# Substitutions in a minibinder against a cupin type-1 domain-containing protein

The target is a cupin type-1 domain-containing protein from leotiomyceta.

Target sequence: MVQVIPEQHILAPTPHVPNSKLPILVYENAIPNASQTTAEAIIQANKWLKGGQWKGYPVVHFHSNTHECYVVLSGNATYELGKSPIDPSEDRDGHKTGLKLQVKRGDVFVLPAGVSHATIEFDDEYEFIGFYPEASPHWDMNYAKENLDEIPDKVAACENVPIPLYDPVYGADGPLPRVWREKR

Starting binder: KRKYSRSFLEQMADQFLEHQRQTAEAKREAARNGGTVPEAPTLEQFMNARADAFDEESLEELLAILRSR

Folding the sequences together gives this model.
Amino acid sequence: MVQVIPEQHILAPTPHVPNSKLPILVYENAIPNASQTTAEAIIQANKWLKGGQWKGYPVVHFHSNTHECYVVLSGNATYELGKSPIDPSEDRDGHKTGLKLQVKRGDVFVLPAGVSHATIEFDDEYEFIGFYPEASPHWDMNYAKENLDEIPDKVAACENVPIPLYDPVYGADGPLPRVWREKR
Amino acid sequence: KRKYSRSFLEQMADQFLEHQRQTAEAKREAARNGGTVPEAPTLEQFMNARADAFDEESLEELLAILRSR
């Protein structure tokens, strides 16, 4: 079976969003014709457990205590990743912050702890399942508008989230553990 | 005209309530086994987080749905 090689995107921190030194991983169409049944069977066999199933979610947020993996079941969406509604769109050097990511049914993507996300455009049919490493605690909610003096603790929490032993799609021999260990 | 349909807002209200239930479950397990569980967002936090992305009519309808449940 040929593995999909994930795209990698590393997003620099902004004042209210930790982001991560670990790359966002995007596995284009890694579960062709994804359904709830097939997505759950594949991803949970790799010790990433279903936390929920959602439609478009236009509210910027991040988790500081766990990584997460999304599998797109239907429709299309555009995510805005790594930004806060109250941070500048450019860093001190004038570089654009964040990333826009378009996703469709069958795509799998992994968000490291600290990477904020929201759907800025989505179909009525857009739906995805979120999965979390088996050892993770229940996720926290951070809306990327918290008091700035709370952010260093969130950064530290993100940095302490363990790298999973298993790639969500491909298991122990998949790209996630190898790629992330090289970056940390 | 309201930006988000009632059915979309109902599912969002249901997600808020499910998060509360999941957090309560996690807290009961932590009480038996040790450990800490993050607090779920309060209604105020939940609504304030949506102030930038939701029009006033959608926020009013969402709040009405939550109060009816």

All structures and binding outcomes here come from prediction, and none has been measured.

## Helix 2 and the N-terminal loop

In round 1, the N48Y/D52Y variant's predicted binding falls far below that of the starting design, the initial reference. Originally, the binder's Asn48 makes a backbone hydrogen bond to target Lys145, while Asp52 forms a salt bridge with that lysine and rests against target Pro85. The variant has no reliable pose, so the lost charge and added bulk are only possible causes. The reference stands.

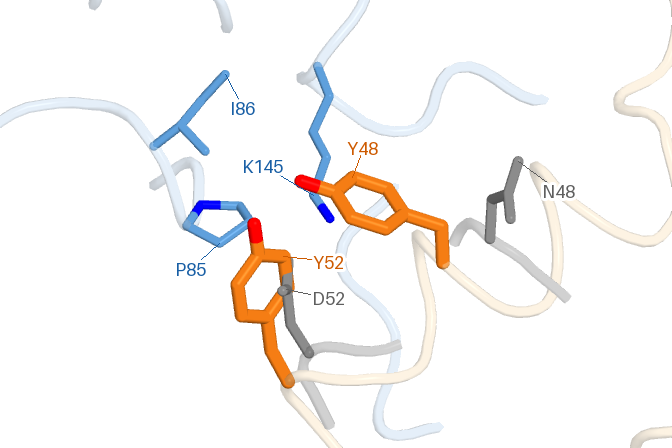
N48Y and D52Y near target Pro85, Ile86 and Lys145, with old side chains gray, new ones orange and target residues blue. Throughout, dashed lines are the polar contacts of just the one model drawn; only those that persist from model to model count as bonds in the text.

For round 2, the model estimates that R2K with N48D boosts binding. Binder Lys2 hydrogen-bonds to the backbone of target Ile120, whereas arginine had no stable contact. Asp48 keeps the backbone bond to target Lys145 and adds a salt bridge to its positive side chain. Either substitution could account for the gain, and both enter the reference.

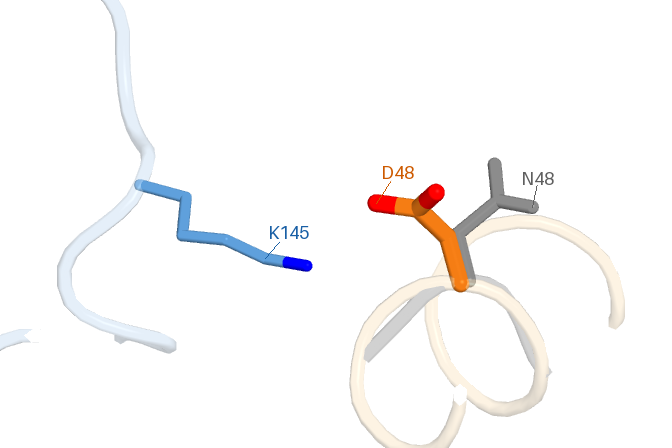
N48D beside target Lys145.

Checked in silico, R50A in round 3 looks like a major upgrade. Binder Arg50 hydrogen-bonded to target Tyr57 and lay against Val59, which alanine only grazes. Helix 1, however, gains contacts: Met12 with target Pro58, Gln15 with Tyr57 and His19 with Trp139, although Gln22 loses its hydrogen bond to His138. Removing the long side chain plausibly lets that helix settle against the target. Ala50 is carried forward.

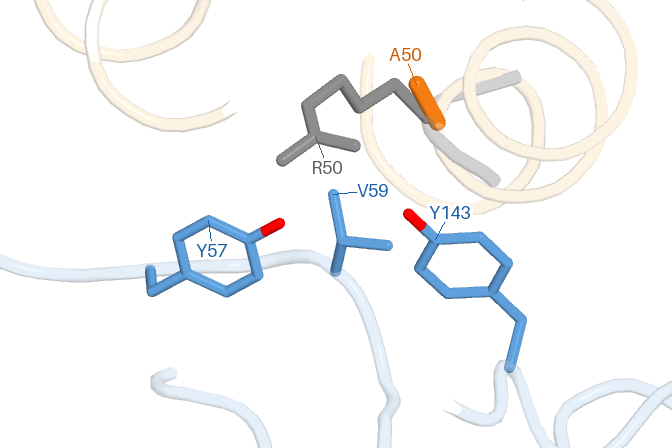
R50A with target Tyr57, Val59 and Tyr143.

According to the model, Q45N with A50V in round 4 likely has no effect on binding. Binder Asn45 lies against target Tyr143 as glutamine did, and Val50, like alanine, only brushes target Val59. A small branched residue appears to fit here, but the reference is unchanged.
────────────────────
Copy out all the data above exactly, minus the images.

# Substitutions in a minibinder against a cupin type-1 domain-containing protein

The target is a cupin type-1 domain-containing protein from leotiomyceta.

Target sequence: MVQVIPEQHILAPTPHVPNSKLPILVYENAIPNASQTTAEAIIQANKWLKGGQWKGYPVVHFHSNTHECYVVLSGNATYELGKSPIDPSEDRDGHKTGLKLQVKRGDVFVLPAGVSHATIEFDDEYEFIGFYPEASPHWDMNYAKENLDEIPDKVAACENVPIPLYDPVYGADGPLPRVWREKR

Starting binder: KRKYSRSFLEQMADQFLEHQRQTAEAKREAARNGGTVPEAPTLEQFMNARADAFDEESLEELLAILRSR

Folding the sequences together gives this model.
Amino acid sequence: MVQVIPEQHILAPTPHVPNSKLPILVYENAIPNASQTTAEAIIQANKWLKGGQWKGYPVVHFHSNTHECYVVLSGNATYELGKSPIDPSEDRDGHKTGLKLQVKRGDVFVLPAGVSHATIEFDDEYEFIGFYPEASPHWDMNYAKENLDEIPDKVAACENVPIPLYDPVYGADGPLPRVWREKR
Amino acid sequence: KRKYSRSFLEQMADQFLEHQRQTAEAKREAARNGGTVPEAPTLEQFMNARADAFDEESLEELLAILRSR
């Protein structure tokens, strides 16, 4: 079976969003014709457990205590990743912050702890399942508008989230553990 | 005209309530086994987080749905 090689995107921190030194991983169409049944069977066999199933979610947020993996079941969406509604769109050097990511049914993507996300455009049919490493605690909610003096603790929490032993799609021999260990 | 349909807002209200239930479950397990569980967002936090992305009519309808449940 040929593995999909994930795209990698590393997003620099902004004042209210930790982001991560670990790359966002995007596995284009890694579960062709994804359904709830097939997505759950594949991803949970790799010790990433279903936390929920959602439609478009236009509210910027991040988790500081766990990584997460999304599998797109239907429709299309555009995510805005790594930004806060109250941070500048450019860093001190004038570089654009964040990333826009378009996703469709069958795509799998992994968000490291600290990477904020929201759907800025989505179909009525857009739906995805979120999965979390088996050892993770229940996720926290951070809306990327918290008091700035709370952010260093969130950064530290993100940095302490363990790298999973298993790639969500491909298991122990998949790209996630190898790629992330090289970056940390 | 309201930006988000009632059915979309109902599912969002249901997600808020499910998060509360999941957090309560996690807290009961932590009480038996040790450990800490993050607090779920309060209604105020939940609504304030949506102030930038939701029009006033959608926020009013969402709040009405939550109060009816």

All structures and binding outcomes here come from prediction, and none has been measured.

## Helix 2 and the N-terminal loop

In round 1, the N48Y/D52Y variant's predicted binding falls far below that of the starting design, the initial reference. Originally, the binder's Asn48 makes a backbone hydrogen bond to target Lys145, while Asp52 forms a salt bridge with that lysine and rests against target Pro85. The variant has no reliable pose, so the lost charge and added bulk are only possible causes. The reference stands.

N48Y and D52Y near target Pro85, Ile86 and Lys145, with old side chains gray, new ones orange and target residues blue. Throughout, dashed lines are the polar contacts of just the one model drawn; only those that persist from model to model count as bonds in the text.

For round 2, the model estimates that R2K with N48D boosts binding. Binder Lys2 hydrogen-bonds to the backbone of target Ile120, whereas arginine had no stable contact. Asp48 keeps the backbone bond to target Lys145 and adds a salt bridge to its positive side chain. Either substitution could account for the gain, and both enter the reference.

N48D beside target Lys145.

Checked in silico, R50A in round 3 looks like a major upgrade. Binder Arg50 hydrogen-bonded to target Tyr57 and lay against Val59, which alanine only grazes. Helix 1, however, gains contacts: Met12 with target Pro58, Gln15 with Tyr57 and His19 with Trp139, although Gln22 loses its hydrogen bond to His138. Removing the long side chain plausibly lets that helix settle against the target. Ala50 is carried forward.

R50A with target Tyr57, Val59 and Tyr143.

According to the model, Q45N with A50V in round 4 likely has no effect on binding. Binder Asn45 lies against target Tyr143 as glutamine did, and Val50, like alanine, only brushes target Val59. A small branched residue appears to fit here, but the reference is unchanged.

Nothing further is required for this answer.